[Given records — start]

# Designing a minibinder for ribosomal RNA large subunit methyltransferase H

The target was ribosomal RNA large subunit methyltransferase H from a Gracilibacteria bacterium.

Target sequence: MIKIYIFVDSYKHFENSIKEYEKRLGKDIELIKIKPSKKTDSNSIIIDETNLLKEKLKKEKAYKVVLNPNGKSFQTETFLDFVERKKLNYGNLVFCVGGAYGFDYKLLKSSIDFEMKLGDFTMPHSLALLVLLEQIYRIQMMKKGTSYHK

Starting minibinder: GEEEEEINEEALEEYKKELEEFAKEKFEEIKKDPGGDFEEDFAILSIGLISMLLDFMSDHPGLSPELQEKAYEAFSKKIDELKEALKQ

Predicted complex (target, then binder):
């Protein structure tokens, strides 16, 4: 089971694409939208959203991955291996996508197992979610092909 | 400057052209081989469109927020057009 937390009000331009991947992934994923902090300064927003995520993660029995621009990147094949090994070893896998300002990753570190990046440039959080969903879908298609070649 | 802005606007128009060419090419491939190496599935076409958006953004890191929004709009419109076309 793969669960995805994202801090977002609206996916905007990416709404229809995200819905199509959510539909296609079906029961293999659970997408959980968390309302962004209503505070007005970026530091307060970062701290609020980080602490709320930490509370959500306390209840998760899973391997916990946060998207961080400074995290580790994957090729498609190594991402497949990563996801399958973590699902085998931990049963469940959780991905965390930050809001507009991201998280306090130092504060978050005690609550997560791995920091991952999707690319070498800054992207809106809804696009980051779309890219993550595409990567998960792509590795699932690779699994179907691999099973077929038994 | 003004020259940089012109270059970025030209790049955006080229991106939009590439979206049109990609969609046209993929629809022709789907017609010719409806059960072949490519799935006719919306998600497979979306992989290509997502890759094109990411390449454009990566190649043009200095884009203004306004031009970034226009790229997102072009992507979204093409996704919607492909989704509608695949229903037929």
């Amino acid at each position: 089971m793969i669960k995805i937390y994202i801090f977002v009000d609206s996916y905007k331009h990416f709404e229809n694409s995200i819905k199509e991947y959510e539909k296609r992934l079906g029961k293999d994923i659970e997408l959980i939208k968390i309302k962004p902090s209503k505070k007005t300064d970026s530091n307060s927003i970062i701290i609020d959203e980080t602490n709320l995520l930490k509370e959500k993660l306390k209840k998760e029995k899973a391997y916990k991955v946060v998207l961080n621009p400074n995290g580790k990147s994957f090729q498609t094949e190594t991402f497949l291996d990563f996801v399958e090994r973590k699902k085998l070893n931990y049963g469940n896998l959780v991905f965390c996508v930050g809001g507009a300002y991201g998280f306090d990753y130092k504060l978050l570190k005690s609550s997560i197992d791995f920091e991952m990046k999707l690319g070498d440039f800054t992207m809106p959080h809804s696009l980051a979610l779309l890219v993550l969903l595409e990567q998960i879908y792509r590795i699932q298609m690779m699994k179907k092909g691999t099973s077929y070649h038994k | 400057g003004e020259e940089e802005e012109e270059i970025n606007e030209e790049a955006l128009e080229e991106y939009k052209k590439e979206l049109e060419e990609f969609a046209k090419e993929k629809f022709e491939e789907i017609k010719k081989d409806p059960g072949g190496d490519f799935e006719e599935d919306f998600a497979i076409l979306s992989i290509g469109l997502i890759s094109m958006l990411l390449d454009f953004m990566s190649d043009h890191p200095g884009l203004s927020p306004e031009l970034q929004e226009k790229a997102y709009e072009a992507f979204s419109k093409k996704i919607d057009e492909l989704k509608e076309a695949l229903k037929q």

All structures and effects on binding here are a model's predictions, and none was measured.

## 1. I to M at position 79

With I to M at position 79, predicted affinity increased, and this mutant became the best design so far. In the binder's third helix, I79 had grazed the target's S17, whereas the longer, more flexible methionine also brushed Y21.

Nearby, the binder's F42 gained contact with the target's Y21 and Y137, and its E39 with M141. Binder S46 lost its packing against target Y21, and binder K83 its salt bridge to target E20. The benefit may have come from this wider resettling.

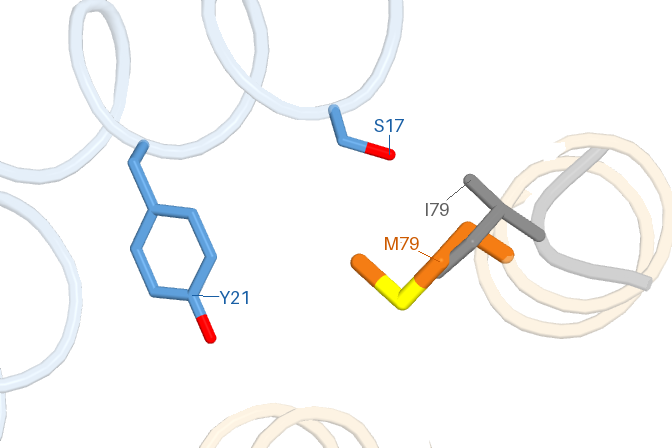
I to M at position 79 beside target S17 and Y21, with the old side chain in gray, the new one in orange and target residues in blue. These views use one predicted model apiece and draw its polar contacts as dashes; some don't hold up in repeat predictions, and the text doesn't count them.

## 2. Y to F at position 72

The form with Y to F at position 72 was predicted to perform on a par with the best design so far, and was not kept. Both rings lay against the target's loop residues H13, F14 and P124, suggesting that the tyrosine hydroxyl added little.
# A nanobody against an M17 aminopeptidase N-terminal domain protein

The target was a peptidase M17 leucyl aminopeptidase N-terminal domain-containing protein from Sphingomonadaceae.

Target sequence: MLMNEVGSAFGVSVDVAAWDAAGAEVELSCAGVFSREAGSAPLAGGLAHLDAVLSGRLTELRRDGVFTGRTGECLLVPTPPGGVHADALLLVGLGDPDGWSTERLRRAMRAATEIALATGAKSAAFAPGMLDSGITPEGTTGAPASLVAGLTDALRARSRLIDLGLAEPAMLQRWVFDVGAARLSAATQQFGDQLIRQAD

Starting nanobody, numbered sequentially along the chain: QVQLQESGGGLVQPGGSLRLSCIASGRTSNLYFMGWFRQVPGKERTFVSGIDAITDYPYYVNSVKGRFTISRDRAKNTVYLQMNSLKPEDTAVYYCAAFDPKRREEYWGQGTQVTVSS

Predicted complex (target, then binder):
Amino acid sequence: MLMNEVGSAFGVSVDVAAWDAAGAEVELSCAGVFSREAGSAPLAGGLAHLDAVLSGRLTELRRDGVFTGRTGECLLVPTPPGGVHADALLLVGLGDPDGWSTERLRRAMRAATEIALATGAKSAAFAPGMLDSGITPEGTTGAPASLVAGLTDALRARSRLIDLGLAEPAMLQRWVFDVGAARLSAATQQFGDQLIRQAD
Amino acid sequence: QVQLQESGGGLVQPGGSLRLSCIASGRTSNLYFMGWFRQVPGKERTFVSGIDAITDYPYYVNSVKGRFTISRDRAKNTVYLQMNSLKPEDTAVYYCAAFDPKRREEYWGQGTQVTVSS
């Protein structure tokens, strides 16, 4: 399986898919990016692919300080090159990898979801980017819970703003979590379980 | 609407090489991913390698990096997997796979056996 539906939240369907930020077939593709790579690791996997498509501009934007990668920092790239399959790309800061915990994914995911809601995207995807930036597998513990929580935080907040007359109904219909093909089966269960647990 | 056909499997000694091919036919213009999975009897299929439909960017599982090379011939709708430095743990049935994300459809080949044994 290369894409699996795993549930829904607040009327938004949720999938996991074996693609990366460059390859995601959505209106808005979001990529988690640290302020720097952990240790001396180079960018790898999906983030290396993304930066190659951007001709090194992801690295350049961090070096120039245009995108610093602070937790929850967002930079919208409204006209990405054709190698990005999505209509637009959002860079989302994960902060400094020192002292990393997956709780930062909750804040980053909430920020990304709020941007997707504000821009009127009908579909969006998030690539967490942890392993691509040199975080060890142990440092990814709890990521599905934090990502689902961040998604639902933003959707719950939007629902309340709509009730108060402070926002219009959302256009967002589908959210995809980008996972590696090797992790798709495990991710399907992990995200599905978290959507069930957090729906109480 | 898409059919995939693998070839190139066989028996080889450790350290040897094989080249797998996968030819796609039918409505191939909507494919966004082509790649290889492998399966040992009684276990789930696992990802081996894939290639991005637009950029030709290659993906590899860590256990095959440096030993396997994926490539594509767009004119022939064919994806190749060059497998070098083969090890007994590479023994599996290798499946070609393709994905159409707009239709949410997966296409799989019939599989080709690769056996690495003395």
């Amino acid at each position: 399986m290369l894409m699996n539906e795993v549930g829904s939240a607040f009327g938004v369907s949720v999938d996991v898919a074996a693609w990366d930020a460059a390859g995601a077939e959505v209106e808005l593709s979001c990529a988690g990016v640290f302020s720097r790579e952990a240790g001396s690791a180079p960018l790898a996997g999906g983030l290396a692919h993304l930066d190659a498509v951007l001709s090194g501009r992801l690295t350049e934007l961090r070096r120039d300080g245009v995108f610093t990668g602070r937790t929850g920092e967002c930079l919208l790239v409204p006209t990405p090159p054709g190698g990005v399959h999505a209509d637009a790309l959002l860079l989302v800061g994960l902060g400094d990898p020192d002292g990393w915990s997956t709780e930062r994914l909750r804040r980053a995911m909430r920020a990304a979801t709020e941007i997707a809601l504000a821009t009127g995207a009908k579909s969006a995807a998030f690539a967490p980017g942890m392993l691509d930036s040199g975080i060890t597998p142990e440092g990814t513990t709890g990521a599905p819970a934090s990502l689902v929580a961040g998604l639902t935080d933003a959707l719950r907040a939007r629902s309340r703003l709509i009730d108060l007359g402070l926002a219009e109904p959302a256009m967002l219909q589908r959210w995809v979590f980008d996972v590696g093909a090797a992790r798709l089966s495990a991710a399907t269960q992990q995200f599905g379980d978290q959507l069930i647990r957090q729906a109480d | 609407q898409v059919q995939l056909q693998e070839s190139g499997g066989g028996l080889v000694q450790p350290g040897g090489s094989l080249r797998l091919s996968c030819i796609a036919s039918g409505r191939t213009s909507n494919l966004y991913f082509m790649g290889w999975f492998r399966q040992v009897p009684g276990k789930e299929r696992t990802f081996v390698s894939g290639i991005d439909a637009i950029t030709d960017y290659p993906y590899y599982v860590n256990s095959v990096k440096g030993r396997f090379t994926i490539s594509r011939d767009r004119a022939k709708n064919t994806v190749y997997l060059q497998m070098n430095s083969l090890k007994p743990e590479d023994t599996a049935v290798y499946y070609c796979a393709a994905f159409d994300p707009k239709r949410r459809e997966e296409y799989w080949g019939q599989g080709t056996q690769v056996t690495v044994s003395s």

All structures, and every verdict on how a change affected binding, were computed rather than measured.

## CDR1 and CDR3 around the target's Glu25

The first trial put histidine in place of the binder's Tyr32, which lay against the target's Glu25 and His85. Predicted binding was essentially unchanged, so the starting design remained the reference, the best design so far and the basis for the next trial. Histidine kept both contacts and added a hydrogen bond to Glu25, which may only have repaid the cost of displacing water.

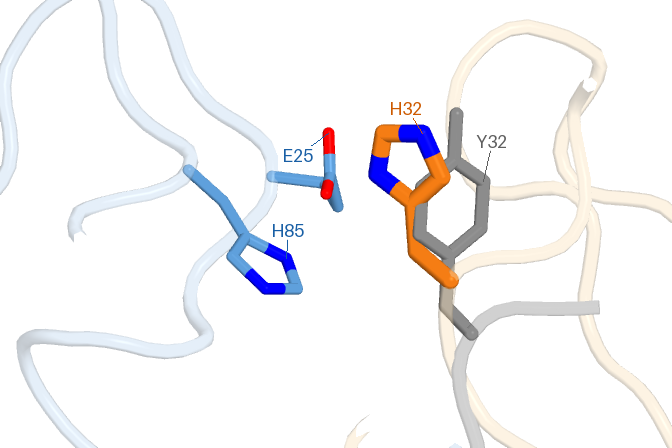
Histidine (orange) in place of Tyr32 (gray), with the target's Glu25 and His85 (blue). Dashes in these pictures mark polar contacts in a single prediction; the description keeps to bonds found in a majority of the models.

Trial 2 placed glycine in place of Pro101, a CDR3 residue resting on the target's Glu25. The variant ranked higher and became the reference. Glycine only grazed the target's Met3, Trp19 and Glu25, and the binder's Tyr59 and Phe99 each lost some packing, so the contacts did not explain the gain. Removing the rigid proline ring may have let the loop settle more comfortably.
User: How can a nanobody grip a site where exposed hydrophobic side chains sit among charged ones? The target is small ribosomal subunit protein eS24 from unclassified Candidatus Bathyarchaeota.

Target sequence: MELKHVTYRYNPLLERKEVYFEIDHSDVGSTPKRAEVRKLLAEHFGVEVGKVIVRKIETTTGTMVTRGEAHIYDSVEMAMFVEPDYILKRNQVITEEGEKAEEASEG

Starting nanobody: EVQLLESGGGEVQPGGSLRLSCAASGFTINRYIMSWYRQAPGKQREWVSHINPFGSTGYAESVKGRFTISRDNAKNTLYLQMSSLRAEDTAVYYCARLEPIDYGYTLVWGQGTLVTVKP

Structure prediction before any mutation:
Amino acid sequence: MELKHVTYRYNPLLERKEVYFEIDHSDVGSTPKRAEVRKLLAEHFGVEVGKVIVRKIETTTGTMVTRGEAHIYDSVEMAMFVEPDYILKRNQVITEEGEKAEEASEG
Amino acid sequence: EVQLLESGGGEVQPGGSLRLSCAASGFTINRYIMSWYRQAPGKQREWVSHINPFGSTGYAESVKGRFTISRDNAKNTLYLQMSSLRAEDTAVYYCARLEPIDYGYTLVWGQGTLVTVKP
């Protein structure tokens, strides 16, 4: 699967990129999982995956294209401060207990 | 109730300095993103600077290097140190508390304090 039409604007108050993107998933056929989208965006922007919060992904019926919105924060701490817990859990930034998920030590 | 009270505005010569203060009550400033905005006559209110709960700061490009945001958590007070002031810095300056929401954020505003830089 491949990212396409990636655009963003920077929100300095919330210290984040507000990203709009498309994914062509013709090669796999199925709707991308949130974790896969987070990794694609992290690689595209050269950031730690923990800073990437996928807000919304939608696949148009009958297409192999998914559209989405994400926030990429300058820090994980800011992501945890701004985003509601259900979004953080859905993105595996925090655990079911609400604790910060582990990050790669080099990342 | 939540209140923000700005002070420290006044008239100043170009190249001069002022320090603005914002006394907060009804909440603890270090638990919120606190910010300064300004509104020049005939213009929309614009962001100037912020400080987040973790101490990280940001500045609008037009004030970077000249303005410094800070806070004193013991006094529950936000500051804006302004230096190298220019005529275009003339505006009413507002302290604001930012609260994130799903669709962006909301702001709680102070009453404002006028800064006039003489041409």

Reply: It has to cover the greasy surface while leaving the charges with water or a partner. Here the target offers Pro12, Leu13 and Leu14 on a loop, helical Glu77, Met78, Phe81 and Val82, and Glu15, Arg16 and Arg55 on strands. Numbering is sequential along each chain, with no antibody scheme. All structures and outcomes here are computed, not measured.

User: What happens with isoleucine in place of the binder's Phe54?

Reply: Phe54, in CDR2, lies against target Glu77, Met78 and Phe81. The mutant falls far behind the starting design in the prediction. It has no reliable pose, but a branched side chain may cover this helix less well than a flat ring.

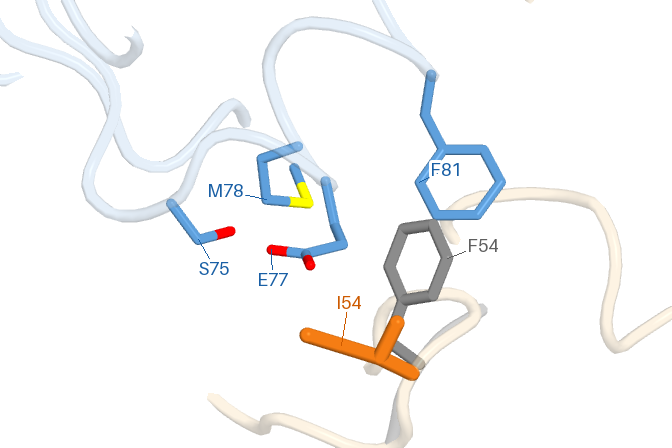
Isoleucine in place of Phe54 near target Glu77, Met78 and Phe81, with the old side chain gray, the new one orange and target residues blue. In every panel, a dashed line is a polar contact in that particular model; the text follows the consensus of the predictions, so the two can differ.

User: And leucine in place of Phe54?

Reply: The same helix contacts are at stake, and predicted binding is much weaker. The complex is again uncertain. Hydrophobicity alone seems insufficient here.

[Given records — finish]

About this exercise -> Pick out each line above that includes "structures" and show it.

Problem solution ->
All structures and effects on binding here are a model's predictions, and none was measured.
All structures, and every verdict on how a change affected binding, were computed rather than measured.
Reply: It has to cover the greasy surface while leaving the charges with water or a partner. Here the target offers Pro12, Leu13 and Leu14 on a loop, helical Glu77, Met78, Phe81 and Val82, and Glu15, Arg16 and Arg55 on strands. Numbering is sequential along each chain, with no antibody scheme. All structures and outcomes here are computed, not measured.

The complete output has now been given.